Just for the sake of completeness, I did email through a question before about a post that was on social media regarding vaccines at the LGH and that they had 300 and if you just wanted one to rock in. Is social media a good source of information for people who are looking to vaccines and where should they be looking if not? So i think many people would comment on the pros and cons of social media at times certainly that's not an authorised social media post from the Department of Health. I haven't actually seen the actual post. It's been described to me and it's certainly not the case that we have 300 vaccines available for people to rock up and get.

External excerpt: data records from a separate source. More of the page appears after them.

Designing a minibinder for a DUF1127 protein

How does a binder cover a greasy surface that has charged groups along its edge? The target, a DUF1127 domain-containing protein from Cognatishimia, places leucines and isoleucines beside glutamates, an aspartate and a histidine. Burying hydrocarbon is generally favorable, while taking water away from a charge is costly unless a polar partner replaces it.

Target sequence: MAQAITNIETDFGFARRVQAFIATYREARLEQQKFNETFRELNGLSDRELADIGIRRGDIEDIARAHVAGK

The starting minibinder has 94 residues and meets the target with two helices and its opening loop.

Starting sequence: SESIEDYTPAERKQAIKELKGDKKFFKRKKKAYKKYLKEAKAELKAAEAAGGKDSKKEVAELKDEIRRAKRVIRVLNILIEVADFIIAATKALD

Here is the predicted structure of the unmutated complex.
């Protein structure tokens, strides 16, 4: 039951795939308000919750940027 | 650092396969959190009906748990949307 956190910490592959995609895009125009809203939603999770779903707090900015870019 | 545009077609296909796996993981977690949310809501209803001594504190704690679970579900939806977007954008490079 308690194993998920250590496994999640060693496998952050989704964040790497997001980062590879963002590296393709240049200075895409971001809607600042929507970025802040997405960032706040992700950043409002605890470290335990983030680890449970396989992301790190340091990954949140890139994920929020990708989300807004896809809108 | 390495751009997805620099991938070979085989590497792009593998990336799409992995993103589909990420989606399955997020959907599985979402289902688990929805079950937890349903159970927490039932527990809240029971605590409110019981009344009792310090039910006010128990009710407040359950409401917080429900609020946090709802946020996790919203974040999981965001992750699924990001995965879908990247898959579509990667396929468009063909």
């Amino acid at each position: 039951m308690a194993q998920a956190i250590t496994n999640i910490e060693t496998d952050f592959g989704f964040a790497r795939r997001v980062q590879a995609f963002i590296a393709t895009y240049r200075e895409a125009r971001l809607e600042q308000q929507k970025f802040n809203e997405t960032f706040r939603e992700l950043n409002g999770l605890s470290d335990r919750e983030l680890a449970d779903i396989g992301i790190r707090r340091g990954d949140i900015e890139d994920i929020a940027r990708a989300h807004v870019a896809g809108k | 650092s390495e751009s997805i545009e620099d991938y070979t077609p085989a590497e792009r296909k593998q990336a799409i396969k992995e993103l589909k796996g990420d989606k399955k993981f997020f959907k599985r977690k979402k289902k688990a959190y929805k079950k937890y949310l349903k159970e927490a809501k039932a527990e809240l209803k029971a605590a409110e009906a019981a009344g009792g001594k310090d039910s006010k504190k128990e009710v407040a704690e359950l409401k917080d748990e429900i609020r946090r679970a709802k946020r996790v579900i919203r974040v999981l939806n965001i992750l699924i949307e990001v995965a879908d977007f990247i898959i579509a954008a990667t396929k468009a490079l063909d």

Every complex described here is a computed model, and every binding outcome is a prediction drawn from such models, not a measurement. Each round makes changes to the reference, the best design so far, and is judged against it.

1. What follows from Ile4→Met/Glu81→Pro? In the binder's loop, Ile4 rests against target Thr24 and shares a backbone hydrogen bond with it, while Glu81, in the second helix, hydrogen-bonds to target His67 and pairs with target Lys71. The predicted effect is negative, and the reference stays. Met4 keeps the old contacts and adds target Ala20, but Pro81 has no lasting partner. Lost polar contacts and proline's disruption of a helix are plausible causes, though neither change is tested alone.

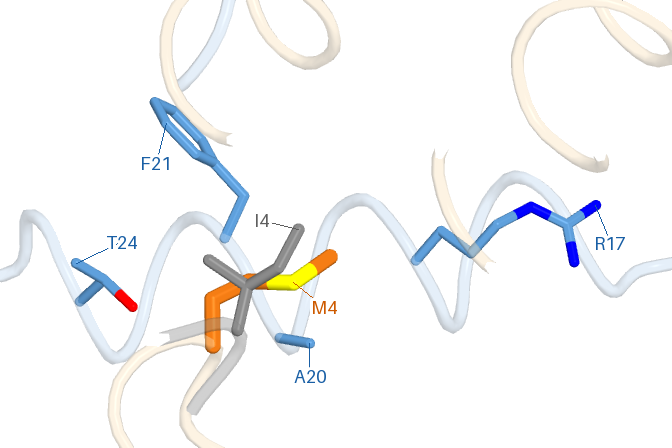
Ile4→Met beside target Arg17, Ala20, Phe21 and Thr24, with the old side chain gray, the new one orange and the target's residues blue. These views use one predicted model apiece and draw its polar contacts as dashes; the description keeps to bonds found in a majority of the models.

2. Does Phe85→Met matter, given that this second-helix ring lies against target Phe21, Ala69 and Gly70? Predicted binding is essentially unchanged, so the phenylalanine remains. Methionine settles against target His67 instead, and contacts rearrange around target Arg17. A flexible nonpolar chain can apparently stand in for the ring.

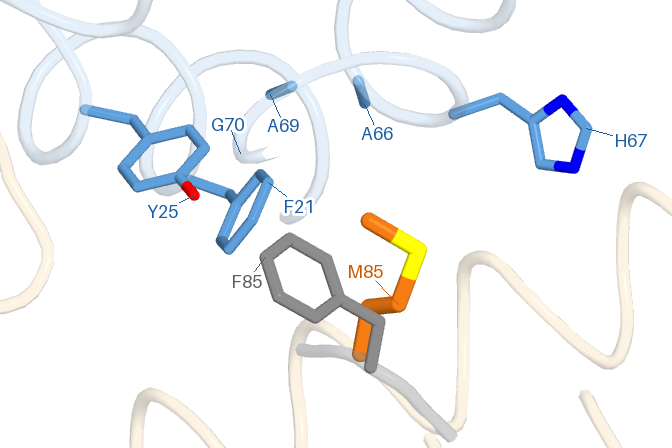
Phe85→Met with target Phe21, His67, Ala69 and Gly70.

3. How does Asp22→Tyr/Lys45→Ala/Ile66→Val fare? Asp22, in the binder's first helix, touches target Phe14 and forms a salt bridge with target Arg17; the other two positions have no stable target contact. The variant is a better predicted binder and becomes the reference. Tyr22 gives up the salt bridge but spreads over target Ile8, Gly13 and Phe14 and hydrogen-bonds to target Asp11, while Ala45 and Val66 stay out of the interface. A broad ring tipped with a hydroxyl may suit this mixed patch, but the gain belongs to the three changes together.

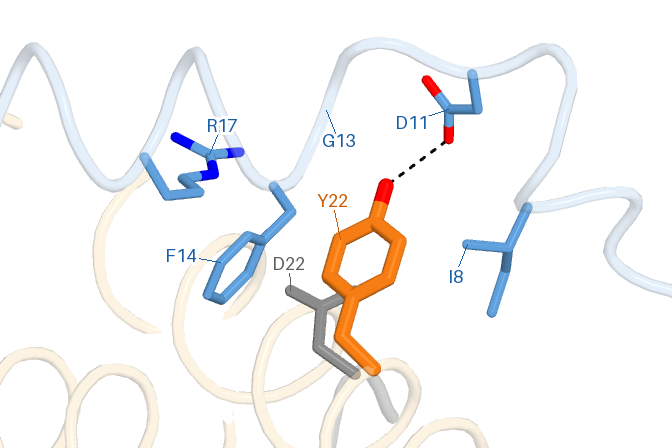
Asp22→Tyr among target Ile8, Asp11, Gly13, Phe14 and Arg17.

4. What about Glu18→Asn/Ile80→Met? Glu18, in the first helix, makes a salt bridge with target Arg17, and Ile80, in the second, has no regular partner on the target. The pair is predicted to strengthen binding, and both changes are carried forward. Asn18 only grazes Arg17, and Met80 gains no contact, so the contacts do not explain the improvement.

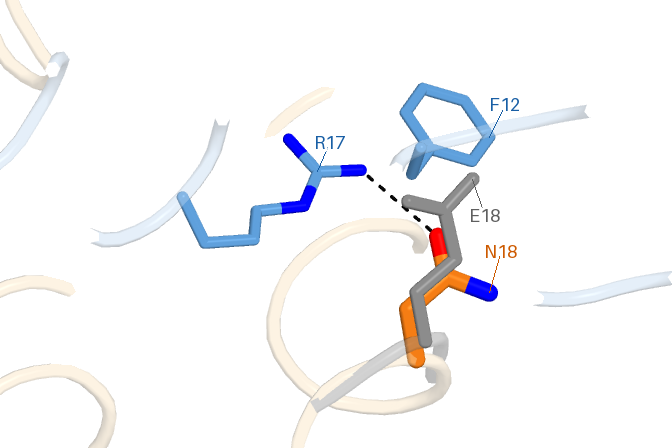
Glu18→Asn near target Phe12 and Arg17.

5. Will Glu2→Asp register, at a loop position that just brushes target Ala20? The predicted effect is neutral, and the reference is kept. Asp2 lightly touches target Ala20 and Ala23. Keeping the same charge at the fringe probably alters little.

We've got phasing that applies particularly to the availability of vaccine of the Pfizer vaccine and noting that that is preferred for our under 50 environment but certainly there are booking appointments and spots that are available and I think someone might have just been trying and share that information.
So for people looking for accurate information on how they can access vaccines, is their GPa their best point of contact? So their GP or our coronavirus website at coronavirus.tas.gov.au and if you head there you can actually book online as well in a couple of minutes and just talk to each other potentially.